Publié le 17/09/2020 | par Jean-Baptiste Hervé

Depuis les 20 dernières années, il met en valeur les atouts du storytelling auprès des entrepreneurs. Il développe des séries télé, il donne des conférences et offre ses services de coaching. Entretien avec l’hyperactif André Hamilton.

André Hamilton storytelling
Illustration : Adobe Stock

Pour vous, qu’est-ce qu’une bonne histoire ?

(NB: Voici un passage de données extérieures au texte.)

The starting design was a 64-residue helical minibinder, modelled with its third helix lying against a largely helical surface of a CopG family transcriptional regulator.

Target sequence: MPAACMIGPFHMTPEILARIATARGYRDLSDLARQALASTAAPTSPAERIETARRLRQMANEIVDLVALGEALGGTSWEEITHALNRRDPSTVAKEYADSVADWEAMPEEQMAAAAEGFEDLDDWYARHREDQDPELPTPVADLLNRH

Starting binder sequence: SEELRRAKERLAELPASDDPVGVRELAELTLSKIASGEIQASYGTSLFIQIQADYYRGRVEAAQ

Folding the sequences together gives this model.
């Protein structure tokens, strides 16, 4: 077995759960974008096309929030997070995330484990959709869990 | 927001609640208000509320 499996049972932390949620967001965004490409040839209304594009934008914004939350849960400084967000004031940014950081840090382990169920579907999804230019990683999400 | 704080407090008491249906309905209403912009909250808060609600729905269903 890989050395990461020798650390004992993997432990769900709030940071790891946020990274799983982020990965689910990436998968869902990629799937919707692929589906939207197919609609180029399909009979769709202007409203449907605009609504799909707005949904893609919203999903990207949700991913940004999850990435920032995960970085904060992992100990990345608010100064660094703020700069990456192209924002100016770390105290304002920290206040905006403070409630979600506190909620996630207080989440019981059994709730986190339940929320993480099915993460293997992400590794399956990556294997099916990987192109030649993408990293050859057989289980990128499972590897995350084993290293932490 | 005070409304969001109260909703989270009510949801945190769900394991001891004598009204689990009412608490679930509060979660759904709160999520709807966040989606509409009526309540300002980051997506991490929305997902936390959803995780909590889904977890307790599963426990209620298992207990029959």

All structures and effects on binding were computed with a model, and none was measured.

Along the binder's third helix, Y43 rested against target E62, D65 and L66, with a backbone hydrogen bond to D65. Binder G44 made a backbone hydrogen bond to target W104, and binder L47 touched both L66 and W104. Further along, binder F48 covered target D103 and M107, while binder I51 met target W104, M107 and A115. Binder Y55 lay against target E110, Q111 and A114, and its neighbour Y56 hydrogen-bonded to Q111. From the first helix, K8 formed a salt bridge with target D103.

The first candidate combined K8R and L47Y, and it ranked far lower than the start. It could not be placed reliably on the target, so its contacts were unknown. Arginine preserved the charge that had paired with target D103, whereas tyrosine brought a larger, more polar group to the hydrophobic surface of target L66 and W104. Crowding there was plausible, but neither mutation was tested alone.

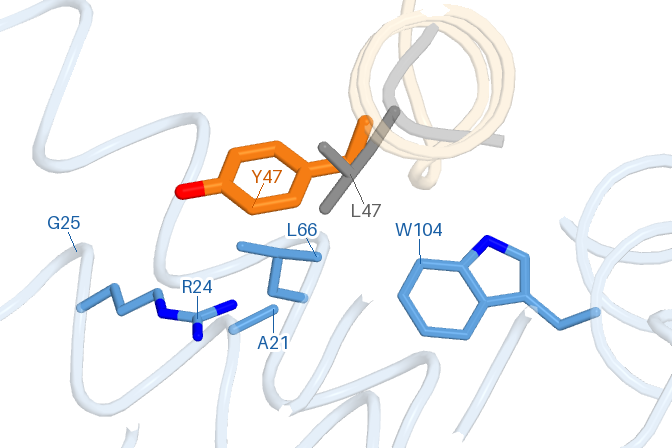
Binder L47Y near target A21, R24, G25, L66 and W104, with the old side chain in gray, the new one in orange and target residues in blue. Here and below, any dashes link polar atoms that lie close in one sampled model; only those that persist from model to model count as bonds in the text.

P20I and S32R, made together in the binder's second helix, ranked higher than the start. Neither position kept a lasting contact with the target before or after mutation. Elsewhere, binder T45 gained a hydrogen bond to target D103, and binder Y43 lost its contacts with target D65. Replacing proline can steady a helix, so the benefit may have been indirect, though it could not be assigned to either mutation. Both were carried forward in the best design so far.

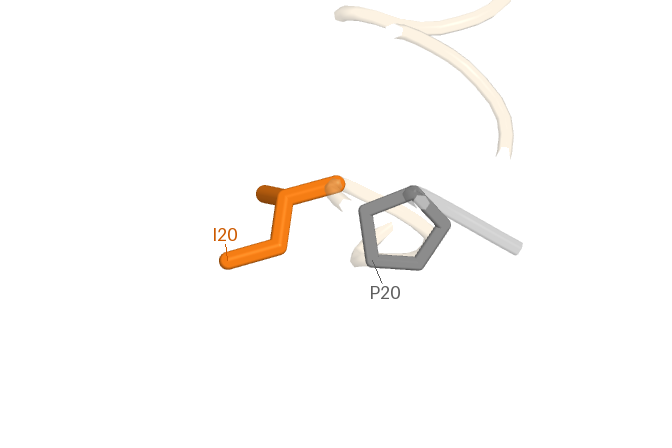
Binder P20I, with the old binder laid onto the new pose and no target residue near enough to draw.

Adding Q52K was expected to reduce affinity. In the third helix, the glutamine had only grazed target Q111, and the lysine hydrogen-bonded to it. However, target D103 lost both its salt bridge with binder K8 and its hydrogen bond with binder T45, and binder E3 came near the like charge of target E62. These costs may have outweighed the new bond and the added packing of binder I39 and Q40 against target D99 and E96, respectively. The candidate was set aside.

André Hamilton : « Le storytelling, c’est l’art de raconter des histoires, mais c’est surtout l’art de bien raconter une histoire. Le mot « raconter » sous-entend que l’histoire est bien structurée. On revient toujours à la structure classique qui date de l’époque d’Aristote. C’est très simple : une bonne histoire a besoin d’un héros avec un objectif, à qui il arrive un événement imprévu devant lequel il devra agir. Entretemps, le héros se transforme, apprend des choses et il y a un résultat à la fin. La structure en trois actes que l’on connaît est hyper importante : introduction, milieu, fin. Si ces trois éléments sont absents, il n’y aura pas d’adhésion à l’histoire. On réagit ainsi, car nous nous faisons raconter les mêmes histoires avec la même structure depuis notre tendre enfance. Si une histoire n’est qu’un long fleuve tranquille, c’est monotone et ça nous endort. »

Est-ce que toutes les histoires ont un potentiel ?

A. H. : « Oui, mais il faut d’abord se poser quelques questions. Est-ce que mon message est clair ? Est-ce que j’ai un seul message ? Est-ce que cette histoire est adaptée à mon public ? Est-ce intéressant et est-ce la bonne façon d’amener mon sujet ? Ce sont tous des éléments d’un storytelling efficace. »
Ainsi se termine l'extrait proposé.